● **Given records**:
- - -

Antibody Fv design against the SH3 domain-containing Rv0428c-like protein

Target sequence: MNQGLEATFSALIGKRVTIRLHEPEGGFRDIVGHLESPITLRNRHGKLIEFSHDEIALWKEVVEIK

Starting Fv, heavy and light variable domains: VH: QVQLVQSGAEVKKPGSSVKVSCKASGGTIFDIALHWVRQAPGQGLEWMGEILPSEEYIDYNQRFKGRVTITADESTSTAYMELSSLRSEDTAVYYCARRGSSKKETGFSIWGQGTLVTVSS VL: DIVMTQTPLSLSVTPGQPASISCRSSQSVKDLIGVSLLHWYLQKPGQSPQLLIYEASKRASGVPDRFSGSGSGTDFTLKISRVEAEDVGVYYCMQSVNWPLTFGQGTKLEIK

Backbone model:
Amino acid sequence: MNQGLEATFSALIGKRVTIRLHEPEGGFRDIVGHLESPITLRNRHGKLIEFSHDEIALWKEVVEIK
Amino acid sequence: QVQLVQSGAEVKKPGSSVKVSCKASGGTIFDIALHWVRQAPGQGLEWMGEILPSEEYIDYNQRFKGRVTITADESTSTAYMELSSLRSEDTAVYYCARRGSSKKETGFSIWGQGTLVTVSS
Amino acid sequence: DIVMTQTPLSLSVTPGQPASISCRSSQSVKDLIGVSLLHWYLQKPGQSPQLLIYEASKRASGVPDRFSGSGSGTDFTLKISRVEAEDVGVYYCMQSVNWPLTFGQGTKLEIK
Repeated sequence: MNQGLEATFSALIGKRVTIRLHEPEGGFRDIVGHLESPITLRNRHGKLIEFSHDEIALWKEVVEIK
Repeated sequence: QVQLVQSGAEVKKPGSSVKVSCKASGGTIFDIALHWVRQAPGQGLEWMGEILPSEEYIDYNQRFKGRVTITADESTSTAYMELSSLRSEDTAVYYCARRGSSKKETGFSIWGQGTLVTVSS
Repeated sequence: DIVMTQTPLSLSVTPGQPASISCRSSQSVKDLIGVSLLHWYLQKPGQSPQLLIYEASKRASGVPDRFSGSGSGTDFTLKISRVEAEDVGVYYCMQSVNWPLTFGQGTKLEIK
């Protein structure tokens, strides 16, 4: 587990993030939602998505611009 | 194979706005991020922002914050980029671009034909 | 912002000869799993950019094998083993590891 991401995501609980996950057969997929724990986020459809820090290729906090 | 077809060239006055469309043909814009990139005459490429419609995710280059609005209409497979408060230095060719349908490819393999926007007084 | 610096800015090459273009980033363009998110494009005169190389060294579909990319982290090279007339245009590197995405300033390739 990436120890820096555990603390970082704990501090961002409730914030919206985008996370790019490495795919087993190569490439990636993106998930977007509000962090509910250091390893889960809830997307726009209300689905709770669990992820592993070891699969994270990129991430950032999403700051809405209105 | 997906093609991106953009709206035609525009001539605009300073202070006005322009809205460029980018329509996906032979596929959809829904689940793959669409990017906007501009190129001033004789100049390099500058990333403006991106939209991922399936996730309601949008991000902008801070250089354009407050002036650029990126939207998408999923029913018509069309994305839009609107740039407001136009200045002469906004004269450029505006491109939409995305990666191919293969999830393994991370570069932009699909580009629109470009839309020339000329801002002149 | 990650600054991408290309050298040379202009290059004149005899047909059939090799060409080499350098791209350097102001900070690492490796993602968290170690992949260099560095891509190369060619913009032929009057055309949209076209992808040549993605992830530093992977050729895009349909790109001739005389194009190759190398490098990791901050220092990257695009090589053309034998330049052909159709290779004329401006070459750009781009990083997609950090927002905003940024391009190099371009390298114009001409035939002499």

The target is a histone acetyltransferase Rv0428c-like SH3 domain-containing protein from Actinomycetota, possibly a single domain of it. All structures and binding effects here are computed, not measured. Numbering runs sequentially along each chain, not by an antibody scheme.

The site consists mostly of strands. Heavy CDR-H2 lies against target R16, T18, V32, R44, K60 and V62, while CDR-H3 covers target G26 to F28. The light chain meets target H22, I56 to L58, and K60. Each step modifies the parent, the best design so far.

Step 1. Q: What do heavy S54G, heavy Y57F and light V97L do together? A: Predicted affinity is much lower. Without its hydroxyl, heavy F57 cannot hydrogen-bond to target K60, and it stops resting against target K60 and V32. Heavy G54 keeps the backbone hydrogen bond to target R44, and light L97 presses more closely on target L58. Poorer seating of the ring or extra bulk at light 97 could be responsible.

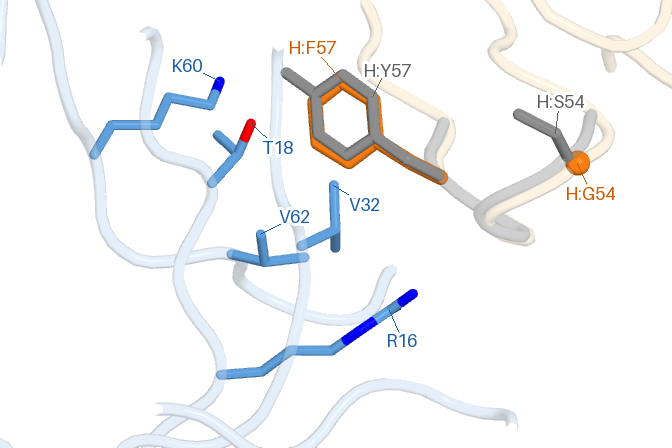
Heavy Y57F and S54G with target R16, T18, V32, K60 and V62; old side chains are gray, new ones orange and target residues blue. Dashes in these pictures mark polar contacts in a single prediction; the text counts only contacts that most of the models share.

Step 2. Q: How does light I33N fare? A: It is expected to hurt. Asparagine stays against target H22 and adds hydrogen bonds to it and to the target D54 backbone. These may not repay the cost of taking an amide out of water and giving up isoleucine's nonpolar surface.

- - -

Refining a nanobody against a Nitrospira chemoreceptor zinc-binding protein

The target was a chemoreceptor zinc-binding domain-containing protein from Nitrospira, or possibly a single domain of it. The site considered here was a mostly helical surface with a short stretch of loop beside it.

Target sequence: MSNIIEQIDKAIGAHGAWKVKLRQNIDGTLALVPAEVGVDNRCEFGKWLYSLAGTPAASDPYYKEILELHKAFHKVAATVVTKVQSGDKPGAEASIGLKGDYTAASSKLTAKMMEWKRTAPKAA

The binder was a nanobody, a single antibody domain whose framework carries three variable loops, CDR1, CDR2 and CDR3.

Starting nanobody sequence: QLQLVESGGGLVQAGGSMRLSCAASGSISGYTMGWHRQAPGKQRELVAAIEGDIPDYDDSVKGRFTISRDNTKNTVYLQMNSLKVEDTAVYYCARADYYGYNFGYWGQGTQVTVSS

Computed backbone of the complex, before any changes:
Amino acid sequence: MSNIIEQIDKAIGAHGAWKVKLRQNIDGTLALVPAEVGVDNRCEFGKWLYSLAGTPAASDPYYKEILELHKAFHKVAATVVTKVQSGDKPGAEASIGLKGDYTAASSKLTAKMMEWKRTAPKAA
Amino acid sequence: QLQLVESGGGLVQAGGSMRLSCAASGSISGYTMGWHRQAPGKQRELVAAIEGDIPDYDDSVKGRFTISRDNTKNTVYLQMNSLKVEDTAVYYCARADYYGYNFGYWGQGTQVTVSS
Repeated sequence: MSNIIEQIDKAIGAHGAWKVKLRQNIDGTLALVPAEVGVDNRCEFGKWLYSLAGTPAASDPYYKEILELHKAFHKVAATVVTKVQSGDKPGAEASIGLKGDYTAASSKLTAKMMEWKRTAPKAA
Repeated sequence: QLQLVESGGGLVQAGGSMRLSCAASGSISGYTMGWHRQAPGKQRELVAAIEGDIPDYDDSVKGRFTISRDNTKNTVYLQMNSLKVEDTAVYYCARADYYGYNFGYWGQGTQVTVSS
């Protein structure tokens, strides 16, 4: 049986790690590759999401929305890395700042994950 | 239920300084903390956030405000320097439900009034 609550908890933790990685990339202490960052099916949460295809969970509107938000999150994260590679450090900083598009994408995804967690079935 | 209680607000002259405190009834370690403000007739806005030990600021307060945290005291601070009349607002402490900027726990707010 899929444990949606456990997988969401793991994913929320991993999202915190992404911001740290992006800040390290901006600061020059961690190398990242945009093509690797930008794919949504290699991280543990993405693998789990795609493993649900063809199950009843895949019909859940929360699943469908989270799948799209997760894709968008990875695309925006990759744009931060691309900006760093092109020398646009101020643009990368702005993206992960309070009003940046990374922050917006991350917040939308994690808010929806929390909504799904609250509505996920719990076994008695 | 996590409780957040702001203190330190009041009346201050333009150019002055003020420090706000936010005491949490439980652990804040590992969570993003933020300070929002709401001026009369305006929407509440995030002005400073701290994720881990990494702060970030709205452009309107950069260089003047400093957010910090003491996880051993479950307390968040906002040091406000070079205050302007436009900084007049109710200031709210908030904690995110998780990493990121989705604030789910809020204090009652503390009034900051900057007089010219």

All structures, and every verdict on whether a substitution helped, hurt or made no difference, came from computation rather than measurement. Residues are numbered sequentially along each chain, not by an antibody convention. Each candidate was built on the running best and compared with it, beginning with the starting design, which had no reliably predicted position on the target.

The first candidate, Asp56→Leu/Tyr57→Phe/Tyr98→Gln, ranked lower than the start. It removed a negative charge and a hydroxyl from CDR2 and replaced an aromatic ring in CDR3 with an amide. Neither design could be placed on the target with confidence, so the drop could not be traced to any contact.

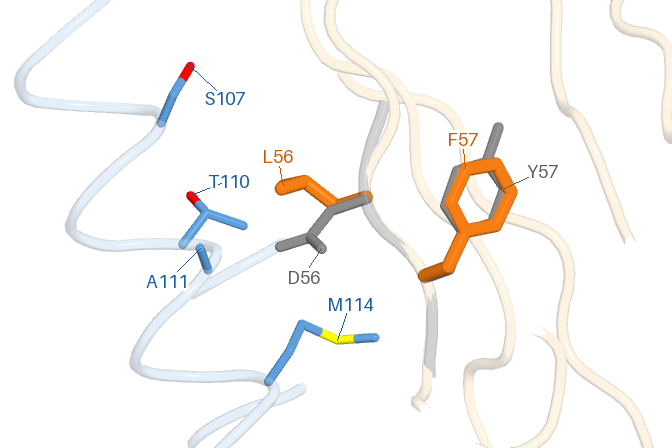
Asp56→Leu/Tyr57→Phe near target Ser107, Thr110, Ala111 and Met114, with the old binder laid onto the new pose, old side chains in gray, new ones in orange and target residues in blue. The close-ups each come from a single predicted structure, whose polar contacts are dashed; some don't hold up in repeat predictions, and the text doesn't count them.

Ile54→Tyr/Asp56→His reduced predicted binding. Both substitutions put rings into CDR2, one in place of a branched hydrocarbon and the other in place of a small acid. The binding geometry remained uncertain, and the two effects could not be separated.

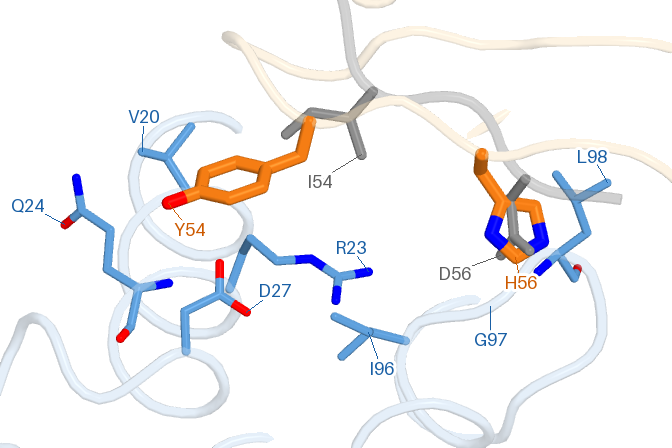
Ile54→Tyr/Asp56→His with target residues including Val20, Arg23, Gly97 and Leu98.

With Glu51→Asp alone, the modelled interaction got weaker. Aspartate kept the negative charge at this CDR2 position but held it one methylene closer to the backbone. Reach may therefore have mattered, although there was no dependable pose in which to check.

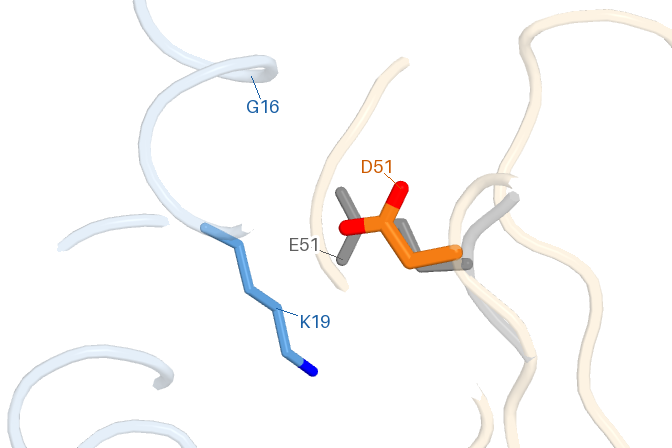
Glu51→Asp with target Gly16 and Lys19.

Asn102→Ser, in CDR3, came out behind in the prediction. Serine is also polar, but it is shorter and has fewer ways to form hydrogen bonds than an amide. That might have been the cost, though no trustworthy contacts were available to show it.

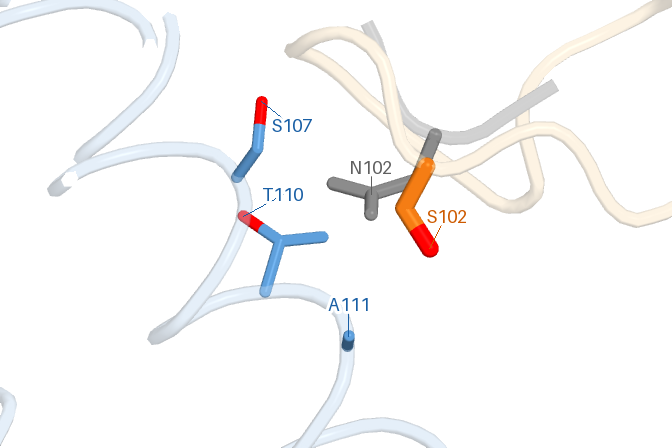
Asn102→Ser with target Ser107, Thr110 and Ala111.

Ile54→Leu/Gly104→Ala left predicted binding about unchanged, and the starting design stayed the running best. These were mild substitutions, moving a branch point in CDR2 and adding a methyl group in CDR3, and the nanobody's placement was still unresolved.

- - -

● **Requirement**: Above, find the line with "Ile54→Tyr/Asp56→His reduced predicted"; copy it and every line down to the line with "Ile54→Leu/Gly104→Ala left predicted", exactly and both included, but no pictures.

● **Result of the exercise**:
Ile54→Tyr/Asp56→His reduced predicted binding. Both substitutions put rings into CDR2, one in place of a branched hydrocarbon and the other in place of a small acid. The binding geometry remained uncertain, and the two effects could not be separated.

Ile54→Tyr/Asp56→His with target residues including Val20, Arg23, Gly97 and Leu98.

With Glu51→Asp alone, the modelled interaction got weaker. Aspartate kept the negative charge at this CDR2 position but held it one methylene closer to the backbone. Reach may therefore have mattered, although there was no dependable pose in which to check.

Glu51→Asp with target Gly16 and Lys19.

Asn102→Ser, in CDR3, came out behind in the prediction. Serine is also polar, but it is shorter and has fewer ways to form hydrogen bonds than an amide. That might have been the cost, though no trustworthy contacts were available to show it.

Asn102→Ser with target Ser107, Thr110 and Ala111.

Ile54→Leu/Gly104→Ala left predicted binding about unchanged, and the starting design stayed the running best. These were mild substitutions, moving a branch point in CDR2 and adding a methyl group in CDR3, and the nanobody's placement was still unresolved.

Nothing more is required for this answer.